TASK REQUIREMENTS>
Transcribe word for word each line from the one containing "Result: Probably strengthen" to the final line of the data, both included. Skip the pictures.

*-*-*

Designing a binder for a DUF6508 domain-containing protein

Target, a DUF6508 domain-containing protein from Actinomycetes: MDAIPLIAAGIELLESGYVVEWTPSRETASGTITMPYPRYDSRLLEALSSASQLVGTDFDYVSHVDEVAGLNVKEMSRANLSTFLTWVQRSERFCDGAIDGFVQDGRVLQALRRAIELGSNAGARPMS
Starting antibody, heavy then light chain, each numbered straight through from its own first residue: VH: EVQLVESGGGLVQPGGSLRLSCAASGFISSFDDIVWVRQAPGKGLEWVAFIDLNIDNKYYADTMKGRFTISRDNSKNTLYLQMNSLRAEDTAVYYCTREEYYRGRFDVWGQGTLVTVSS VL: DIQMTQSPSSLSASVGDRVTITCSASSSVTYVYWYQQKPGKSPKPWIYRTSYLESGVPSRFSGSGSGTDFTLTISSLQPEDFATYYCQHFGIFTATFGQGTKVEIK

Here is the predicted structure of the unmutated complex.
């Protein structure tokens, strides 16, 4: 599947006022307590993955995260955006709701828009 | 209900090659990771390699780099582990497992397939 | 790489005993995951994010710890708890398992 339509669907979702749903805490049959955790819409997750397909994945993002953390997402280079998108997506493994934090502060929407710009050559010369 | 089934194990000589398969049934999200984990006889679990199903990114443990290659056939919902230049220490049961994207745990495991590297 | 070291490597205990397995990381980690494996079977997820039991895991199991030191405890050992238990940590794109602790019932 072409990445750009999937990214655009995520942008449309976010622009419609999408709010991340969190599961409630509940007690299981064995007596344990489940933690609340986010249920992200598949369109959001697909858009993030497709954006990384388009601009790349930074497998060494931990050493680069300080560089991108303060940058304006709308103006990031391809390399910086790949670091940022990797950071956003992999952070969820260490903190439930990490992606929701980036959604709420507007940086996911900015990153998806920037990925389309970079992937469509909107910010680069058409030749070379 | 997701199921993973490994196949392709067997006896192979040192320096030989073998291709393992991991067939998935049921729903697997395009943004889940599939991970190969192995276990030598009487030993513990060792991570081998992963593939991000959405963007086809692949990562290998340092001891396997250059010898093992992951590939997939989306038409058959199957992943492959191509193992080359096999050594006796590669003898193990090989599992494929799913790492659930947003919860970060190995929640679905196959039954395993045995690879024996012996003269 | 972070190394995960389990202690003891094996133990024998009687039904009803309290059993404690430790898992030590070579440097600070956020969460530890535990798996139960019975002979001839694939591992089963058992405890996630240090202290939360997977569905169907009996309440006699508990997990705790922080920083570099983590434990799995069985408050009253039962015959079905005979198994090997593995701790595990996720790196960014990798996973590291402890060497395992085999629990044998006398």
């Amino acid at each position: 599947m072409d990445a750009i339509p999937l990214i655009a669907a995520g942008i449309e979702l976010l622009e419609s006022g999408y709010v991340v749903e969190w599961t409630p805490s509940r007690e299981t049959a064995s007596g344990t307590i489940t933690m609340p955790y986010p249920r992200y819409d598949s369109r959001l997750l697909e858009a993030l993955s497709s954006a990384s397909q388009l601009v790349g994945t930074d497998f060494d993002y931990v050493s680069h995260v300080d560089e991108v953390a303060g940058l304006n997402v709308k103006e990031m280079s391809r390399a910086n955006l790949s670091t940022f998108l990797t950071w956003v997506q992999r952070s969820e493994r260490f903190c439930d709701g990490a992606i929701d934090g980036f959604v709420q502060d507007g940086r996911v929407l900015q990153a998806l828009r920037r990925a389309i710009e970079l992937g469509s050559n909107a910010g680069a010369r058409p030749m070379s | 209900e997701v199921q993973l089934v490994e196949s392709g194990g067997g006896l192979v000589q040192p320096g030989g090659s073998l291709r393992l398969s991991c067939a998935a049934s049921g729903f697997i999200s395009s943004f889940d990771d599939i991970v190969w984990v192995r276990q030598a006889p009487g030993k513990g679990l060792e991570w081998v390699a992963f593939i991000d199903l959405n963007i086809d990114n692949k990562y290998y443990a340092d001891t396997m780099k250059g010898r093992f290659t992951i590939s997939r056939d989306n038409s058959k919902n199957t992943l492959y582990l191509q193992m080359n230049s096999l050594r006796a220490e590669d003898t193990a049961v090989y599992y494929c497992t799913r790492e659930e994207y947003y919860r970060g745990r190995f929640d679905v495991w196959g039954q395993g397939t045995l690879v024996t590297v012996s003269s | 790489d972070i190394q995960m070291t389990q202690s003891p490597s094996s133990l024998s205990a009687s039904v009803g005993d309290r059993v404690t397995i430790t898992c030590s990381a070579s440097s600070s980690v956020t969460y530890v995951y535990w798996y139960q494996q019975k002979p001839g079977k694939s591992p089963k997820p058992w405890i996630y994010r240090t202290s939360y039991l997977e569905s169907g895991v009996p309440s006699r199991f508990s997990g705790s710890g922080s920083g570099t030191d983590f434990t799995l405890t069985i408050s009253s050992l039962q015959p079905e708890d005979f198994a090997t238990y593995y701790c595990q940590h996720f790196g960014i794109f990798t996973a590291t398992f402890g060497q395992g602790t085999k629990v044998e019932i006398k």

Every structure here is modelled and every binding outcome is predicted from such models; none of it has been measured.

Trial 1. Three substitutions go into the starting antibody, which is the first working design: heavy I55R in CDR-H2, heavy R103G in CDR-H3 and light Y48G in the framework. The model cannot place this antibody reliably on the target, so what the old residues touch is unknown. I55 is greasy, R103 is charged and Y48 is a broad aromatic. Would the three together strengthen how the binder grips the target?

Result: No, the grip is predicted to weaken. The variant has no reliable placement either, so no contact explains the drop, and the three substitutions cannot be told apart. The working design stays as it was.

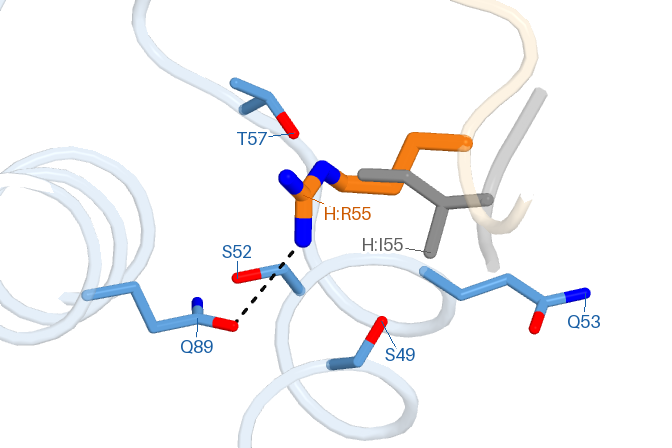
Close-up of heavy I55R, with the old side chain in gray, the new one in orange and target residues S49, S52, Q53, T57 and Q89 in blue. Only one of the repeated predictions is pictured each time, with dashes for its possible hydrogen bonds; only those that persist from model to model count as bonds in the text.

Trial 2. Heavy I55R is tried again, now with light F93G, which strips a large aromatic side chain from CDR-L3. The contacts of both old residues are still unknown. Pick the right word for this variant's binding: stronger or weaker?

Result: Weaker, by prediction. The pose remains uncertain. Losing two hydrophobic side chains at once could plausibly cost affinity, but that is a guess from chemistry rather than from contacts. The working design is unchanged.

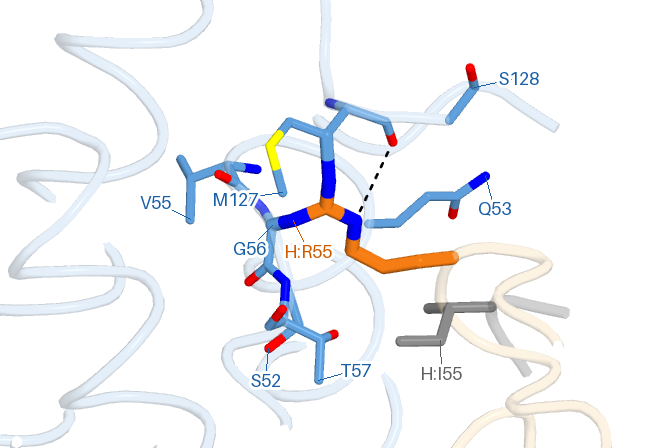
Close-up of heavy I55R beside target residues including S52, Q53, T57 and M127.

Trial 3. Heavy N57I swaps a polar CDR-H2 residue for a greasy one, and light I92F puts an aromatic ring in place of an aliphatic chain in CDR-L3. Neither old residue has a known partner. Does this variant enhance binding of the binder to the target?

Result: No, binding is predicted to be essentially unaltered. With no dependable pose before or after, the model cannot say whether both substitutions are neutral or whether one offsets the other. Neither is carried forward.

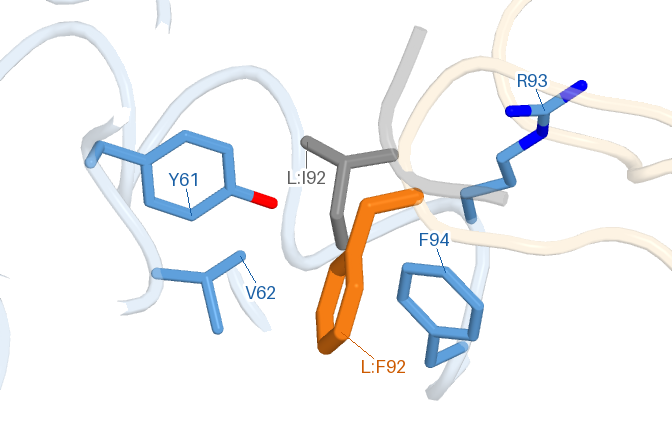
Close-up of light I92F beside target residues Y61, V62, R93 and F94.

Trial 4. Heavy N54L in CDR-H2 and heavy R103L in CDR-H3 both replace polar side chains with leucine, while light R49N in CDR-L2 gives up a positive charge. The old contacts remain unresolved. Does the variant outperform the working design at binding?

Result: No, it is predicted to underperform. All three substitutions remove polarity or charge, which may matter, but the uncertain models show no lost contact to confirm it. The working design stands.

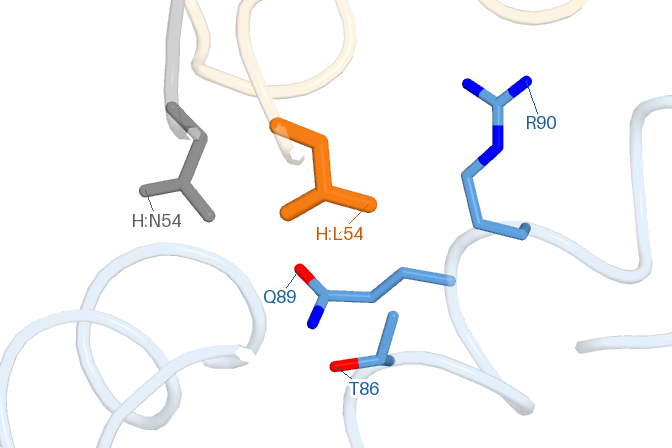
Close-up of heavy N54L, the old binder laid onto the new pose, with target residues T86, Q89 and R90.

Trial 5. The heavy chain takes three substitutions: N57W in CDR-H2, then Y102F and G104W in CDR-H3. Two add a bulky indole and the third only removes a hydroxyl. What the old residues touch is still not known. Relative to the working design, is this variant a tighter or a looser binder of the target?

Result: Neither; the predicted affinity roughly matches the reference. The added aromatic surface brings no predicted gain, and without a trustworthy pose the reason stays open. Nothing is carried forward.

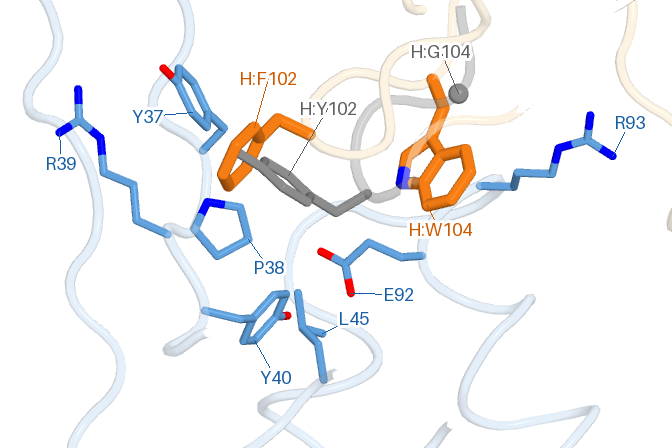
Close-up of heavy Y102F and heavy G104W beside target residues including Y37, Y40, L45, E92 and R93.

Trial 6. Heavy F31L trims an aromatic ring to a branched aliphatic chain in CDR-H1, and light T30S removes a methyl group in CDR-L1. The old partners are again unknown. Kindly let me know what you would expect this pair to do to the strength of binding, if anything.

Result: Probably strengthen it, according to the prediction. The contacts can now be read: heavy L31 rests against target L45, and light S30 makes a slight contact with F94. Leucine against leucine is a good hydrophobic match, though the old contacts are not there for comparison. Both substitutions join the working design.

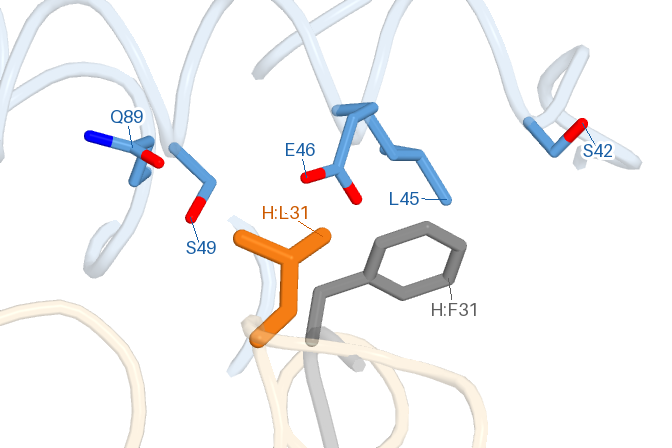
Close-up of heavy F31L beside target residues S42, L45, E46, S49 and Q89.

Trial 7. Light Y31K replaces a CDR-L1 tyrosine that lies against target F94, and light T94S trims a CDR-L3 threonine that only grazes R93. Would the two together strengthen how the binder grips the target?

*-*-*

ANSWER SECTION>
Result: Probably strengthen it, according to the prediction. The contacts can now be read: heavy L31 rests against target L45, and light S30 makes a slight contact with F94. Leucine against leucine is a good hydrophobic match, though the old contacts are not there for comparison. Both substitutions join the working design.

Close-up of heavy F31L beside target residues S42, L45, E46, S49 and Q89.

Trial 7. Light Y31K replaces a CDR-L1 tyrosine that lies against target F94, and light T94S trims a CDR-L3 threonine that only grazes R93. Would the two together strengthen how the binder grips the target?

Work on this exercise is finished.